WHAT TO DO: Search the records for "beside" and copy each line that holds it.

(Saved data entries)
*-*-*

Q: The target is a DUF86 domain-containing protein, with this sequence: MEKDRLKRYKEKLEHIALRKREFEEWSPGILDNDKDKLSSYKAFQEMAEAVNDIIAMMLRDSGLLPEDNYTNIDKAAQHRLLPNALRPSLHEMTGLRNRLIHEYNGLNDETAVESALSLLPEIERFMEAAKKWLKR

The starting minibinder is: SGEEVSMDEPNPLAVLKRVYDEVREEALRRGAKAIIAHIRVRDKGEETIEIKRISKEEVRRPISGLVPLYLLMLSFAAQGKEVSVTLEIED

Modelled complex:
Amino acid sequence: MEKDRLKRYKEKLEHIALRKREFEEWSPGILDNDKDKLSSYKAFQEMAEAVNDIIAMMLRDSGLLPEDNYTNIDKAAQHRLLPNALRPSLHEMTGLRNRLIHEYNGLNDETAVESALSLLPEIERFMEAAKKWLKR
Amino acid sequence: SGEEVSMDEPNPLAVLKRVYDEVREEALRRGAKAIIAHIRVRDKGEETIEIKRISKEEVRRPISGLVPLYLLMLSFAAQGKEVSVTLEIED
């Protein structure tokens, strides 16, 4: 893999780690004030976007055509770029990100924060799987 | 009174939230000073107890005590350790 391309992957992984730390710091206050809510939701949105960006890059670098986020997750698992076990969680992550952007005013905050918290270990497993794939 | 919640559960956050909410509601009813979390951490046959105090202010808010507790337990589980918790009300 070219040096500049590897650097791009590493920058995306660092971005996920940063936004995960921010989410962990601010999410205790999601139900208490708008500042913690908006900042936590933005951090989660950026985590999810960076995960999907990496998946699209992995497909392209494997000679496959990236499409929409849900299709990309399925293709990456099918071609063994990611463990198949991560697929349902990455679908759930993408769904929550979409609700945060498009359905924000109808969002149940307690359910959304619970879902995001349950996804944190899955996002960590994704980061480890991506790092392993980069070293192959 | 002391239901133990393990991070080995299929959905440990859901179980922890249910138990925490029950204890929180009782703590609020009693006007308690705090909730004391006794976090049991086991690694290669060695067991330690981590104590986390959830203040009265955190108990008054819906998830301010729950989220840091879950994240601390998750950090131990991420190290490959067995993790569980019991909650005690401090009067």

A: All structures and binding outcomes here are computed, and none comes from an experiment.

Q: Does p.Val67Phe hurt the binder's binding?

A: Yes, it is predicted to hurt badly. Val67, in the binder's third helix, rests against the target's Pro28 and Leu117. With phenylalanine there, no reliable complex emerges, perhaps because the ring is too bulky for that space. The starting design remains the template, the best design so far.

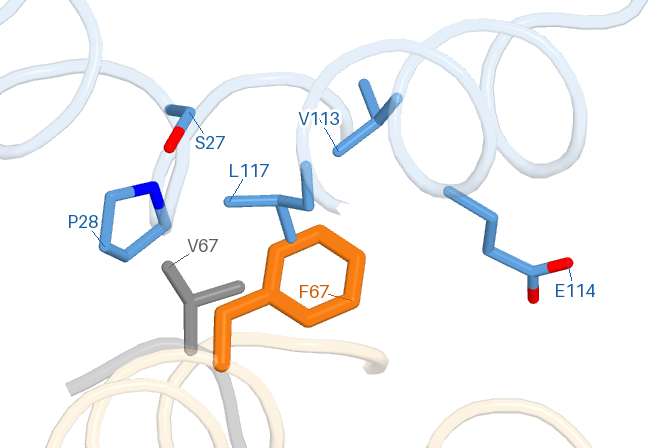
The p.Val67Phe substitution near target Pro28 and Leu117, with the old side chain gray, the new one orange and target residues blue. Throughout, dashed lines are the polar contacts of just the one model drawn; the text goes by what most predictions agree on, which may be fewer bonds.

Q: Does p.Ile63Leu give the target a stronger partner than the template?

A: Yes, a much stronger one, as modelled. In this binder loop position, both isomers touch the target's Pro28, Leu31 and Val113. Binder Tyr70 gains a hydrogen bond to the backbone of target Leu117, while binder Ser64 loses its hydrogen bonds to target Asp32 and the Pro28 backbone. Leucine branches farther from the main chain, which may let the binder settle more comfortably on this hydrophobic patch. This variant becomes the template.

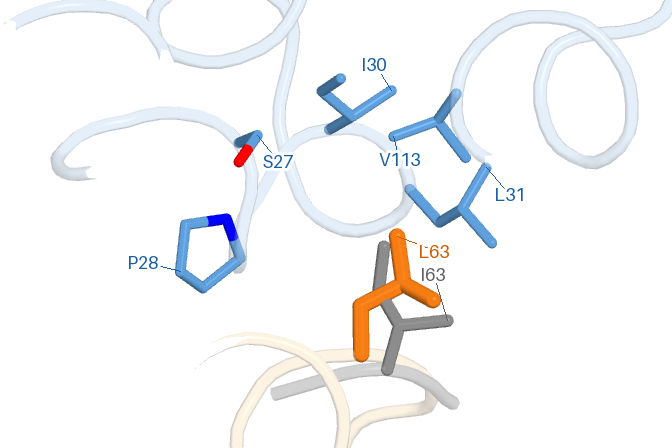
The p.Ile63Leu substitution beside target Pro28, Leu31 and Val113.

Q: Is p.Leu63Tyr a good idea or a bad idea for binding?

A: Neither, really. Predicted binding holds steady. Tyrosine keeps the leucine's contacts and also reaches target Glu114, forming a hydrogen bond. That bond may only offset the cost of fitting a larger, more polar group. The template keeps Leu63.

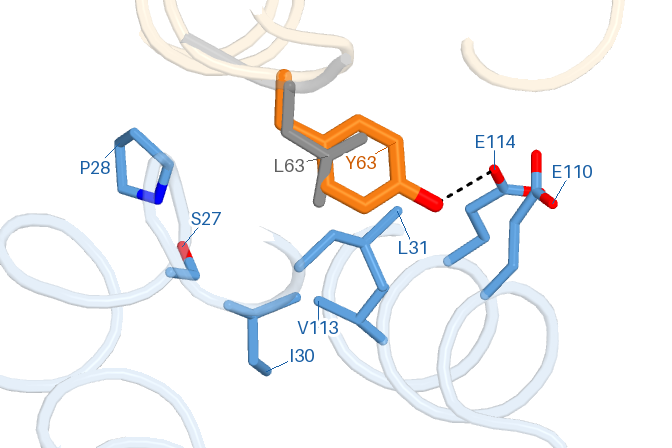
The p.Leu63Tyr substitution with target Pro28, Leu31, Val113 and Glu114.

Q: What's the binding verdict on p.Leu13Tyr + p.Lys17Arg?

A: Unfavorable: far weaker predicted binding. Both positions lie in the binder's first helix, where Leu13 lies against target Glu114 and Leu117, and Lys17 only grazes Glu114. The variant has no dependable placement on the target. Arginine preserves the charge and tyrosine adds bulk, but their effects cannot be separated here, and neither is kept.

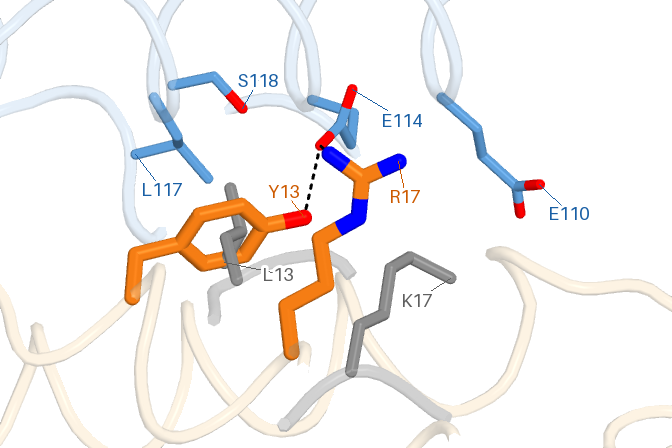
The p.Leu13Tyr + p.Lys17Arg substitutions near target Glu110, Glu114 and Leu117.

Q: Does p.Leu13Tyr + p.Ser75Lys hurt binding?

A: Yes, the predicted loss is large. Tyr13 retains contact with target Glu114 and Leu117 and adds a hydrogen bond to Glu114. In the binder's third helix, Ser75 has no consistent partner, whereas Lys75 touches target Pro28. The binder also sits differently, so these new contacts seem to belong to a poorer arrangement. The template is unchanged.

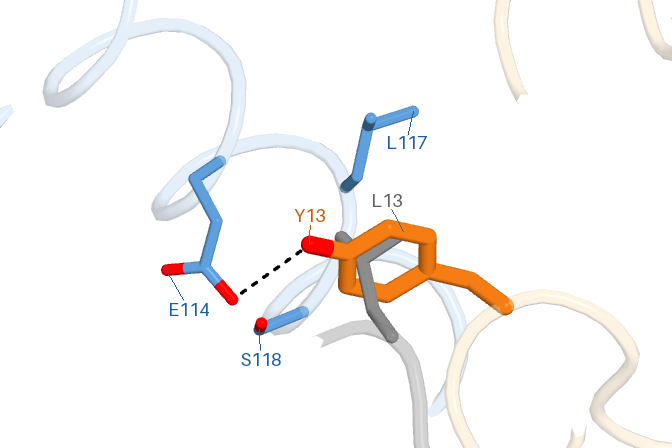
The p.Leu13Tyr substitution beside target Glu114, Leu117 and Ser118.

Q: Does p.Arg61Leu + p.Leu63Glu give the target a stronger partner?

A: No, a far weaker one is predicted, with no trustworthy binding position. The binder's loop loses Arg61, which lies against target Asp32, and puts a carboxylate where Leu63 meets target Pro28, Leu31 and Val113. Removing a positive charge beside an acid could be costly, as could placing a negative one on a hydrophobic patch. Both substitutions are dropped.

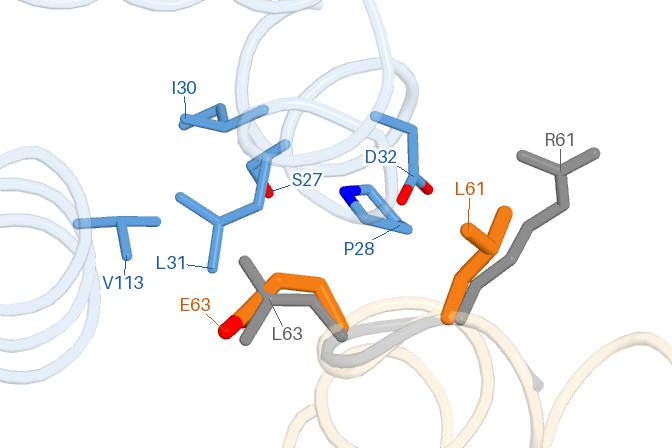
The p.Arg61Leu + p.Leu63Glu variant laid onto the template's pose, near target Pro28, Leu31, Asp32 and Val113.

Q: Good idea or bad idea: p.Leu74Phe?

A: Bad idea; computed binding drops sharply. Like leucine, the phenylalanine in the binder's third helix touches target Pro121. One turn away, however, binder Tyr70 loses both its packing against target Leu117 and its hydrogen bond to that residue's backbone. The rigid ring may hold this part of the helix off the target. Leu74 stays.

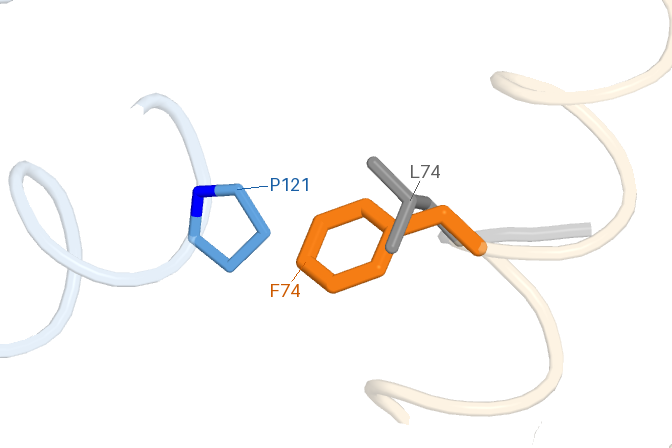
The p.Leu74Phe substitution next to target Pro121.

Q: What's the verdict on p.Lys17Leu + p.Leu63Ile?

*-*-*

WRITTEN REPLY:
The p.Ile63Leu substitution beside target Pro28, Leu31 and Val113.
The p.Leu13Tyr substitution beside target Glu114, Leu117 and Ser118.
A: No, a far weaker one is predicted, with no trustworthy binding position. The binder's loop loses Arg61, which lies against target Asp32, and puts a carboxylate where Leu63 meets target Pro28, Leu31 and Val113. Removing a positive charge beside an acid could be costly, as could placing a negative one on a hydrophobic patch. Both substitutions are dropped.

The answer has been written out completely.